Collected data entries

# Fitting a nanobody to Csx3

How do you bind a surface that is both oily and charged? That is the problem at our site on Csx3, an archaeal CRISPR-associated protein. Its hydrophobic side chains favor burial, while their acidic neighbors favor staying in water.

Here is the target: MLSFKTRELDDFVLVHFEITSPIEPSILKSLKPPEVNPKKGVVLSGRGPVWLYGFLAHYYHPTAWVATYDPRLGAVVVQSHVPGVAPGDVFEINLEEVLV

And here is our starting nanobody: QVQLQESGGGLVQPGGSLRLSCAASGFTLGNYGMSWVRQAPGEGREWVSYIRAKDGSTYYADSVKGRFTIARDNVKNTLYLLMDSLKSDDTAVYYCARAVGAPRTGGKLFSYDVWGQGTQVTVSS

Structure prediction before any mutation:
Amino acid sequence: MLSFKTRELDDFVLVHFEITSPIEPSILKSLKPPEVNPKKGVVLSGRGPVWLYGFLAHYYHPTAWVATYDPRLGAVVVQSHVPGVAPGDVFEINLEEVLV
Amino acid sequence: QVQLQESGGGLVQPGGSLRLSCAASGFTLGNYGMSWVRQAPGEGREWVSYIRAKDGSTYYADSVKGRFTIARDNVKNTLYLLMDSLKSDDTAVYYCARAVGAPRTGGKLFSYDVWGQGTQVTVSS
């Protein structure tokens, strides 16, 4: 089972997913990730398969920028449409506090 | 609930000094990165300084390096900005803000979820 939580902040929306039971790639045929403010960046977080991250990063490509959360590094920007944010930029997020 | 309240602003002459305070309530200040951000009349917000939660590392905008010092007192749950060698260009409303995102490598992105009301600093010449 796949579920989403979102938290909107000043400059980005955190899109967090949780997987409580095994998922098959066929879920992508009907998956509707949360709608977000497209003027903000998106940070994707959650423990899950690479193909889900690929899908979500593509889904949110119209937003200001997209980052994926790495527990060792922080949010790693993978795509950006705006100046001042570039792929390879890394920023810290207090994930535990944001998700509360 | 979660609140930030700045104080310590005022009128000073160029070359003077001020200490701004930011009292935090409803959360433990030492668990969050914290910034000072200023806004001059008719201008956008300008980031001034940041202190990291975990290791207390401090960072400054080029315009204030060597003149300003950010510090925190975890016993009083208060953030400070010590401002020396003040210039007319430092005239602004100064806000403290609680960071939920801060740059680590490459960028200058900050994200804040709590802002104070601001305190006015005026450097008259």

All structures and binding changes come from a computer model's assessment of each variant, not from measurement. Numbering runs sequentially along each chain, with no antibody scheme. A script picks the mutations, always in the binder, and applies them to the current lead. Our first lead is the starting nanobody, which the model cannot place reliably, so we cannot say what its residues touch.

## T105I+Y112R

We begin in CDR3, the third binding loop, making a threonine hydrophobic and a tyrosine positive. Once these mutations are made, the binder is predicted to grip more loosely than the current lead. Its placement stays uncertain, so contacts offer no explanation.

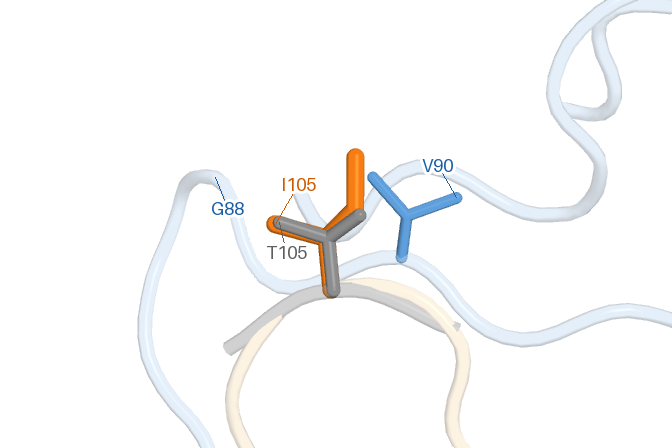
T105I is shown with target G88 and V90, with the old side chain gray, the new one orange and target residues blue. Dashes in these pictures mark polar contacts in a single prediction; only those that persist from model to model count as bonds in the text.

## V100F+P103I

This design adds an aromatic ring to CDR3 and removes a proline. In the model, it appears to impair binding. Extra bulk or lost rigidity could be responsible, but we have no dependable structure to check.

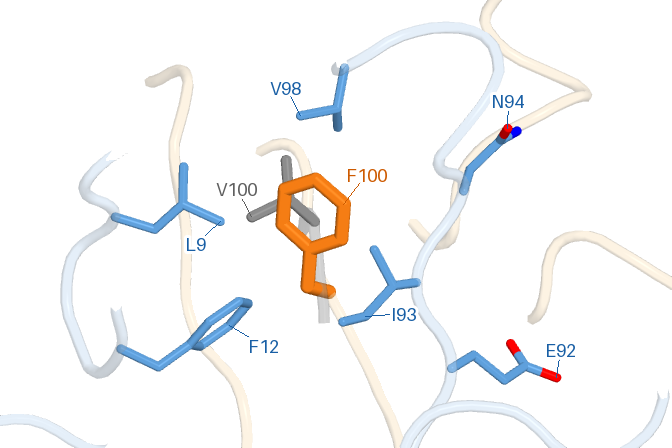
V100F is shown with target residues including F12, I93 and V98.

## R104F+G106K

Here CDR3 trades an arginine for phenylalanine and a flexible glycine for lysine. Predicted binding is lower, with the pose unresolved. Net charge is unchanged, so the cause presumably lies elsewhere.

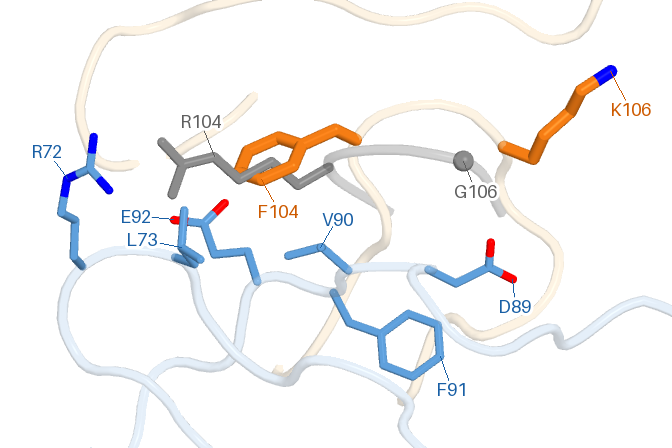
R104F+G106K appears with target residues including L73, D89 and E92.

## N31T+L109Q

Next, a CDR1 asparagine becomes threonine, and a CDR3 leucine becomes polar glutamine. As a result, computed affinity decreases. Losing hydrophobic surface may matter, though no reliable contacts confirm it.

--

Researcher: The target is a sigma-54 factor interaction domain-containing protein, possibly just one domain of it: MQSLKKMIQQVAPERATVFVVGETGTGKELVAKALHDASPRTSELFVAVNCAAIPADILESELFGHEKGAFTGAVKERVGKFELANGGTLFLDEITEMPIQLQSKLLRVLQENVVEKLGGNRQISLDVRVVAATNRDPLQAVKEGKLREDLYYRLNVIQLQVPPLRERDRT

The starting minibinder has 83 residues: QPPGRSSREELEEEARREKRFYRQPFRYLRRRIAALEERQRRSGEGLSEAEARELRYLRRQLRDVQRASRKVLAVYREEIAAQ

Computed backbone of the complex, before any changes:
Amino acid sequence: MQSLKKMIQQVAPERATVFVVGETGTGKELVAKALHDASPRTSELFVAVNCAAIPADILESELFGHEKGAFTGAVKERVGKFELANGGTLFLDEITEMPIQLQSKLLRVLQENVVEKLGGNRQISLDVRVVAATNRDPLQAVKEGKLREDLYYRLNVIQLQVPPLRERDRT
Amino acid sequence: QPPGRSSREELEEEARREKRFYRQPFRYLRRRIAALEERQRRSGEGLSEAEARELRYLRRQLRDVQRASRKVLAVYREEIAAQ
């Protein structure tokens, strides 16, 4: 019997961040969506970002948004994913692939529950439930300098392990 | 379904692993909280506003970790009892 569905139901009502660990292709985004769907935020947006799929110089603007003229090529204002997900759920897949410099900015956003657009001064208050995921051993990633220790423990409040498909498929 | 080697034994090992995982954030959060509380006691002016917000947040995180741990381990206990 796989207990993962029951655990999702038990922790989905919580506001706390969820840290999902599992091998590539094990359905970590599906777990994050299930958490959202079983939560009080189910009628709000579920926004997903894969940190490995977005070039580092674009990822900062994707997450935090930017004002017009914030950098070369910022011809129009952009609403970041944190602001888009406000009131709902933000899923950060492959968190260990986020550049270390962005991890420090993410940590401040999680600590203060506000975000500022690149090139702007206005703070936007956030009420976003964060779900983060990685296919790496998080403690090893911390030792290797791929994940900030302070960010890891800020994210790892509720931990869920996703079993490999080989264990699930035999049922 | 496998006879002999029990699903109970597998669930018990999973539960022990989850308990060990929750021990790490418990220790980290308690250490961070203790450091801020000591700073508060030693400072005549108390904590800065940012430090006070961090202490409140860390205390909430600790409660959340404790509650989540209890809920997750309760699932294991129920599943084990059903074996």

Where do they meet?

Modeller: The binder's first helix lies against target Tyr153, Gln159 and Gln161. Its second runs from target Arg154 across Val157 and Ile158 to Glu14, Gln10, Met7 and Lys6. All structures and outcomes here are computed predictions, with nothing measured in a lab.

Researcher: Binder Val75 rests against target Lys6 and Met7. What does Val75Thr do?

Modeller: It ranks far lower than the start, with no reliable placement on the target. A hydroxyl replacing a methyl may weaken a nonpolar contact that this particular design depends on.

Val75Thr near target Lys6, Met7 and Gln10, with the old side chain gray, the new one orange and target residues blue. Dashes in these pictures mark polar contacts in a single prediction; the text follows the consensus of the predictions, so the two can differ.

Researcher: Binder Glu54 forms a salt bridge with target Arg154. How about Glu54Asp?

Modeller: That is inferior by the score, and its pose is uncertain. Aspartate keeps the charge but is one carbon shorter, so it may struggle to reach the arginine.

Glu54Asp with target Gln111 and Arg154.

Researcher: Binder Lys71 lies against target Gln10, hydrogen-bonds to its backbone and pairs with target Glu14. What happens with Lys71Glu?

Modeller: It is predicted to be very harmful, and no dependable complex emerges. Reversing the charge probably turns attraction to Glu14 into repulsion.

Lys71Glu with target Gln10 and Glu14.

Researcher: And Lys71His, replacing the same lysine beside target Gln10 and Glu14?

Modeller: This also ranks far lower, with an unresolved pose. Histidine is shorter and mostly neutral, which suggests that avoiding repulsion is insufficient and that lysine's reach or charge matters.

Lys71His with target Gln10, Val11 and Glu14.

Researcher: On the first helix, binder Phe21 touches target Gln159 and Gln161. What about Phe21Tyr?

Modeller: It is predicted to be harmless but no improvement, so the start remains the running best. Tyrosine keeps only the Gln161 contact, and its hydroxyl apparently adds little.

§ What the exercise asks: From the entries above, give again exactly the lines running from the line with "# Fitting a nanobody to Csx3" to the line with "Here is the"; include both of those lines.

§ Exercise solution:
# Fitting a nanobody to Csx3

How do you bind a surface that is both oily and charged? That is the problem at our site on Csx3, an archaeal CRISPR-associated protein. Its hydrophobic side chains favor burial, while their acidic neighbors favor staying in water.

Here is the target: MLSFKTRELDDFVLVHFEITSPIEPSILKSLKPPEVNPKKGVVLSGRGPVWLYGFLAHYYHPTAWVATYDPRLGAVVVQSHVPGVAPGDVFEINLEEVLV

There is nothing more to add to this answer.